■ **WHAT TO DO**:
Would you pull out every line of the material that contains the string "structures"?
INPUT DATA below:
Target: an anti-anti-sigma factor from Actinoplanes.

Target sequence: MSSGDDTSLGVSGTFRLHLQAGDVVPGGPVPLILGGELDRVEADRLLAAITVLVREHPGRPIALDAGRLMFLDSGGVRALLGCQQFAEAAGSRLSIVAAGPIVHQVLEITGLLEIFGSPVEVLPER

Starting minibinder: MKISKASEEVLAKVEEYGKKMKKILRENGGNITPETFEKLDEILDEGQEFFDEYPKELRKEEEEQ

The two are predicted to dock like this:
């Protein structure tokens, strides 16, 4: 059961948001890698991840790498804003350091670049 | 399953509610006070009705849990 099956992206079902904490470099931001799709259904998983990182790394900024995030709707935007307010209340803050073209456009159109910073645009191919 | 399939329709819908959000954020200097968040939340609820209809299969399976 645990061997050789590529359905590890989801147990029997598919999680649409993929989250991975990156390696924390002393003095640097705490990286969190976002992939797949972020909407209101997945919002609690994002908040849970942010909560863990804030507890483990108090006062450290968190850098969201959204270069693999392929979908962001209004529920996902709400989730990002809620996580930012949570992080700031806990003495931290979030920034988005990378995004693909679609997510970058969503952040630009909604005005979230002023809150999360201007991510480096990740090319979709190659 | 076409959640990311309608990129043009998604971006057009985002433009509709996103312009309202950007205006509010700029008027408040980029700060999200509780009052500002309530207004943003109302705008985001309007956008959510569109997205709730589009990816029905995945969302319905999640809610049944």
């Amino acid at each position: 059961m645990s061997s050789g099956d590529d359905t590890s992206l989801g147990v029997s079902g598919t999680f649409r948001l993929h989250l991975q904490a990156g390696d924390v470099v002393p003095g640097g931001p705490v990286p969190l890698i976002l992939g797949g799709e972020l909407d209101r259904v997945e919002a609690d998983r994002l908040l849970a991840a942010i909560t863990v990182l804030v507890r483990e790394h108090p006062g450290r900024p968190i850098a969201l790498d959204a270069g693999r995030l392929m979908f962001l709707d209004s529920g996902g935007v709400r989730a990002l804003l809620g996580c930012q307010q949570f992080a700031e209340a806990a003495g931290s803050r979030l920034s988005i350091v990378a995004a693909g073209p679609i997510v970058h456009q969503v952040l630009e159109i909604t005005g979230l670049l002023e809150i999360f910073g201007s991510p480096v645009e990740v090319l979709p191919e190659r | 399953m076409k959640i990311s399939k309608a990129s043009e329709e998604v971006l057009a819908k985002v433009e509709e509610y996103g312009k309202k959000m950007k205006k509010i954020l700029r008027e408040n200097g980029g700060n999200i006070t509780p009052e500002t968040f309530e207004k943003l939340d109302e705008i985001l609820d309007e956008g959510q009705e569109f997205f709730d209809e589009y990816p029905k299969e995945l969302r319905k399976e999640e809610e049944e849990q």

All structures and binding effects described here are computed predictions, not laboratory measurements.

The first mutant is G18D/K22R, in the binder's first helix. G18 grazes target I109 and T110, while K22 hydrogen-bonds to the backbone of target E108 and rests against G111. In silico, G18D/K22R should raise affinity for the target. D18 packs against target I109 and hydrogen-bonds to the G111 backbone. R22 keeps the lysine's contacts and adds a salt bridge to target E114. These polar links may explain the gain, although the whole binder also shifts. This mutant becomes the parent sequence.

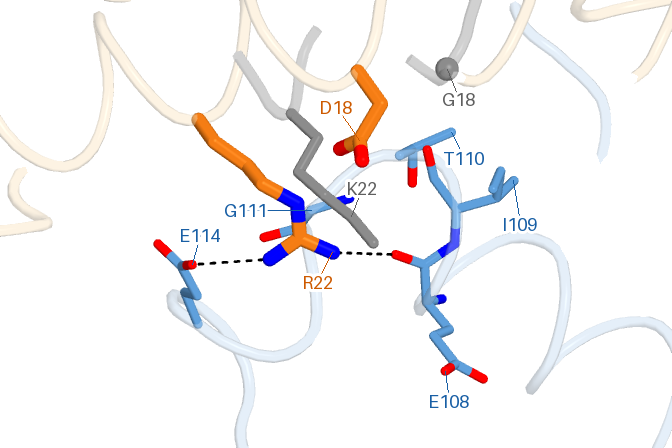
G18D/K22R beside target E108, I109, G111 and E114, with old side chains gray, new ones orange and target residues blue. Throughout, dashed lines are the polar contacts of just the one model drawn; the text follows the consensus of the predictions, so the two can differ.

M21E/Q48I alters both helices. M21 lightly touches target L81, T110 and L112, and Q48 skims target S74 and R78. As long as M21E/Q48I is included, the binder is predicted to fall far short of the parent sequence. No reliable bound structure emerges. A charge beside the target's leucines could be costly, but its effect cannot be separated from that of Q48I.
End of INPUT DATA.
INPUT DATA below:
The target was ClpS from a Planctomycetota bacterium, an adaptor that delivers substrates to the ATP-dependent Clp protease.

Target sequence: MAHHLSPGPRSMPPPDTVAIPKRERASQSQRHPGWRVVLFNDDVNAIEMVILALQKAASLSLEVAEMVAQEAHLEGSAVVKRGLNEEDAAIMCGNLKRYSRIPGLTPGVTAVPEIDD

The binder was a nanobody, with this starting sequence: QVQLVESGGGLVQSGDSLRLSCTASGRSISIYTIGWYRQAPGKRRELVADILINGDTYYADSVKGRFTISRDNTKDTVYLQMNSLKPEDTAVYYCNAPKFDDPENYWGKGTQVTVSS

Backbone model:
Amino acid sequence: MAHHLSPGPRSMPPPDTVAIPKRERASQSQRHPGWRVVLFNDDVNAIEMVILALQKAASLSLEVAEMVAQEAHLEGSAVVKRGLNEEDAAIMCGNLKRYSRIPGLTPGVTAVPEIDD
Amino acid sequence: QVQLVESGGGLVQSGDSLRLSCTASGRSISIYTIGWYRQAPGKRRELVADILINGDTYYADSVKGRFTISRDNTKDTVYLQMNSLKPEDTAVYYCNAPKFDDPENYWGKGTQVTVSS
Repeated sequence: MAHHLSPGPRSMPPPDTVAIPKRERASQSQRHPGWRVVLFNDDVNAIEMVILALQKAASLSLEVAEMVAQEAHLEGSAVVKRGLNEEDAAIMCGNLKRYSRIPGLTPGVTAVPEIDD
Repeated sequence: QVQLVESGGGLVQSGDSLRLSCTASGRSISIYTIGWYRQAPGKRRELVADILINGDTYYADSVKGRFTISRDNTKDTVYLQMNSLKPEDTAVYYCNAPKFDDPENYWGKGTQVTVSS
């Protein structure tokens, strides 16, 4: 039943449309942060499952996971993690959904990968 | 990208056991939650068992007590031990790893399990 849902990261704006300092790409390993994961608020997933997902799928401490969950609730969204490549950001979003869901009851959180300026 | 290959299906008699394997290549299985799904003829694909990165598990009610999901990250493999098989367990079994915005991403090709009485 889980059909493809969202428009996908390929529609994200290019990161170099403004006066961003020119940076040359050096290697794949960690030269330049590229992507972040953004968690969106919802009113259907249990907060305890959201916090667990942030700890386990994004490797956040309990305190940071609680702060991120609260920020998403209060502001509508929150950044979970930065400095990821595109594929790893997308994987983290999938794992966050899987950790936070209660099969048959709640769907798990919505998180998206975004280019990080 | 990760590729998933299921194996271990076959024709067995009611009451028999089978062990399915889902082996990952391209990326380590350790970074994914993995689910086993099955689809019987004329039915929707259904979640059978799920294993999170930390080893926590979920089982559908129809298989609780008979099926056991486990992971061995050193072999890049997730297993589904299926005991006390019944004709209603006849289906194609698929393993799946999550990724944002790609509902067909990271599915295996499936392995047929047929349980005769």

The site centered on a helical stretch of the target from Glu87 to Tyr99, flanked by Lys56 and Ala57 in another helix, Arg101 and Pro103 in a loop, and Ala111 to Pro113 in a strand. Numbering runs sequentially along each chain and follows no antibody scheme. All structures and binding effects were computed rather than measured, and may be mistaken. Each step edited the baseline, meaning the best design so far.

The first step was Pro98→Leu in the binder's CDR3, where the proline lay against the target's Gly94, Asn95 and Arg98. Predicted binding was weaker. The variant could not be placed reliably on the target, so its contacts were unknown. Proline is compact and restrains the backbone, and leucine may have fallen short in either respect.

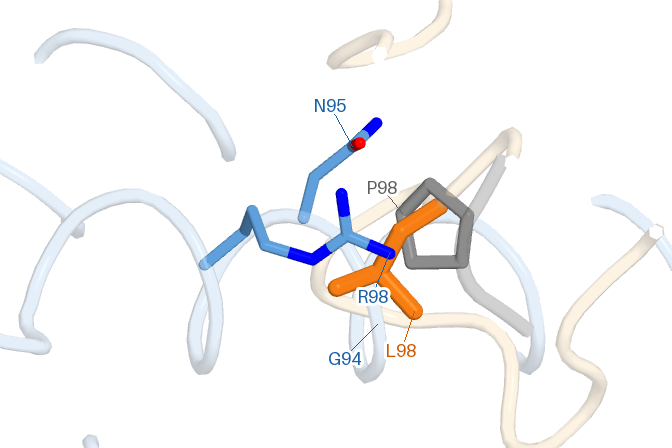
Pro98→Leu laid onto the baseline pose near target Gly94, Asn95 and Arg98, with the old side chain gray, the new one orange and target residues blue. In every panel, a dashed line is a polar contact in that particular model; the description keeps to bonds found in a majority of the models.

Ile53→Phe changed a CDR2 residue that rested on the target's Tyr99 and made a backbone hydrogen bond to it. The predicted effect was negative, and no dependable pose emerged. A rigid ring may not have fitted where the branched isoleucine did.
End of INPUT DATA.
■ **RESPONSE**:
All structures and binding effects described here are computed predictions, not laboratory measurements.
The site centered on a helical stretch of the target from Glu87 to Tyr99, flanked by Lys56 and Ala57 in another helix, Arg101 and Pro103 in a loop, and Ala111 to Pro113 in a strand. Numbering runs sequentially along each chain and follows no antibody scheme. All structures and binding effects were computed rather than measured, and may be mistaken. Each step edited the baseline, meaning the best design so far.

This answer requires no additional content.